# Definition:Contour/Length

## Definition

Let $\R^n$ be a real cartesian space of $n$ dimensions.

Let $C$ be a **contour** in $C$ defined by the (finite) sequence $\left\langle{C_1, \ldots, C_n}\right\rangle$ of directed smooth curves in $\R^n$.

Let $C_i$ be parameterized by the smooth path $\rho_i: \left[{a_i \,.\,.\, b_i}\right] \to \R^n$ for all $i \in \left\{ {1, \ldots, n}\right\}$.

The **length** of $C$ is defined as:

- $\displaystyle L \left({C}\right) := \sum_{i \mathop = 1}^n \int_{a_i}^{b_i} \left\vert{\rho_i' \left({t}\right) }\right\vert \rd t$

### Complex Plane

The definition carries over to the complex plane, in which context it is usually applied:

Let $C$ be a **contour** in $C$ defined by the (finite) sequence $\left\langle{C_1, \ldots, C_n}\right\rangle$ of directed smooth curves in $\C$.

Let $C_i$ be parameterized by the smooth path $\gamma_i: \left[{a_i\,.\,.\,b_i}\right] \to \C$ for all $i \in \left\{ {1, \ldots, n}\right\}$.

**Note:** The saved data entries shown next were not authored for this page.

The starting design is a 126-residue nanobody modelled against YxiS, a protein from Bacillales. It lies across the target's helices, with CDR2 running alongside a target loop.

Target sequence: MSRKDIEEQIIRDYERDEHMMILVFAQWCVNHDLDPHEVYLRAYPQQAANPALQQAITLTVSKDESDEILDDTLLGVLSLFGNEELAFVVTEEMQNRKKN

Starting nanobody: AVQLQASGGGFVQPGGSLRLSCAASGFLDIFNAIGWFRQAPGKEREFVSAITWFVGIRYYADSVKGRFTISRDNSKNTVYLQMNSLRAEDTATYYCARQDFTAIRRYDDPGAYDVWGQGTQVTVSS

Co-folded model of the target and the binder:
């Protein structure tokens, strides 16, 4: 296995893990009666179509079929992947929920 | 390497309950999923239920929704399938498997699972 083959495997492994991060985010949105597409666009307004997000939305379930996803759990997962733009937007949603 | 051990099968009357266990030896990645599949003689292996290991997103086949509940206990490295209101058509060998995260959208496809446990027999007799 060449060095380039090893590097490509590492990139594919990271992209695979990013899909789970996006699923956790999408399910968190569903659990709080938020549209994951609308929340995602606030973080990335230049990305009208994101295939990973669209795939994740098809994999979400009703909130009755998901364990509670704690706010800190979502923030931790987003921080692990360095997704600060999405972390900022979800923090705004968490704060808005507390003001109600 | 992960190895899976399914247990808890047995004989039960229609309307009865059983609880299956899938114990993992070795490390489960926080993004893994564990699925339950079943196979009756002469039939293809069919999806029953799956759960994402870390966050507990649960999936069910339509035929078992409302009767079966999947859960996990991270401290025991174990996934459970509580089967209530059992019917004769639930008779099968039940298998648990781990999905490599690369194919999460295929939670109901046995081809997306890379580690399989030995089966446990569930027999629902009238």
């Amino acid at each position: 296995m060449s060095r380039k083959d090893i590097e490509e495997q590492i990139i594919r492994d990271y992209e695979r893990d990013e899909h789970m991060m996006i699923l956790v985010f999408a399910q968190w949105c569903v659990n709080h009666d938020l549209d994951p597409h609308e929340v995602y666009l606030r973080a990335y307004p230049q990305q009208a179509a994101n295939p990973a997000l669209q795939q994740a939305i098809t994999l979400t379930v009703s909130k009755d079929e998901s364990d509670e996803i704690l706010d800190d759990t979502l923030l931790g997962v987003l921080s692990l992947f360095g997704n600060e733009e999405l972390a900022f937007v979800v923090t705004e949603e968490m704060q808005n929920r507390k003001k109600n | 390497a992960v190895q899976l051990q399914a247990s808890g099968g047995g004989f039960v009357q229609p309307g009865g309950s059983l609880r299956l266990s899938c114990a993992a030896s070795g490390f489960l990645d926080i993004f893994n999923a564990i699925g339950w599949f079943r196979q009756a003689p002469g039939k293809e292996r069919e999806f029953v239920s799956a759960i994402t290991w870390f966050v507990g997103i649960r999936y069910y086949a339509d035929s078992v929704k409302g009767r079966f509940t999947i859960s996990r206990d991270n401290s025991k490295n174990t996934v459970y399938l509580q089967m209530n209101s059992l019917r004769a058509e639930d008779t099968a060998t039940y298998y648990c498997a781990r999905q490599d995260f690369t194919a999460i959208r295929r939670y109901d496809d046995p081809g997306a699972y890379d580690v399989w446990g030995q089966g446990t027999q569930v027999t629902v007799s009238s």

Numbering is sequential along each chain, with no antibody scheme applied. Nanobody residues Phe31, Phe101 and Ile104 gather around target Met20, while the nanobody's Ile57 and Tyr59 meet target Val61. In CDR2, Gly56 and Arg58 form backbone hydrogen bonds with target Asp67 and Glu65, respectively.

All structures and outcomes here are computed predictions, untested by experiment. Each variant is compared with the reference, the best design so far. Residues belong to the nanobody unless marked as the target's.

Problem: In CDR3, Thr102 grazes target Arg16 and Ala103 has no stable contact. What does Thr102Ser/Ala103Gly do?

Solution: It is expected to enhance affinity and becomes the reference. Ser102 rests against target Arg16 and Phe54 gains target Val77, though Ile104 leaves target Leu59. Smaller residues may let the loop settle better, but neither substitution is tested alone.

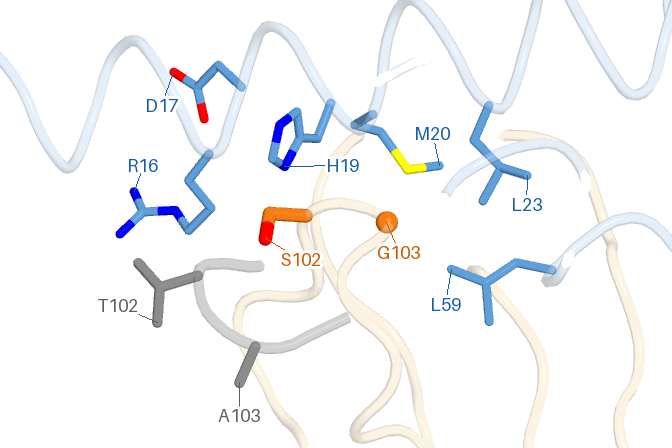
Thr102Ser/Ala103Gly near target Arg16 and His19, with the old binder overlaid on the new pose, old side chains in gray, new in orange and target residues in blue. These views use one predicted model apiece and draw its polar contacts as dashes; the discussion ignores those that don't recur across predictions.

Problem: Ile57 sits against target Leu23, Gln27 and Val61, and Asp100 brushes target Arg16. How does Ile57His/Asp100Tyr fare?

The **length** of $C$ is defined as:

- $\displaystyle L \left({C}\right) := \sum_{i \mathop = 1}^n \int_{a_i}^{b_i} \left\vert{\gamma_i' \left({t}\right) }\right\vert \rd t$

## Also see

- Length of Contour is Well-Defined: $L \left({C}\right)$ is defined and independent of the parameterizations of $C_1, \ldots, C_n$.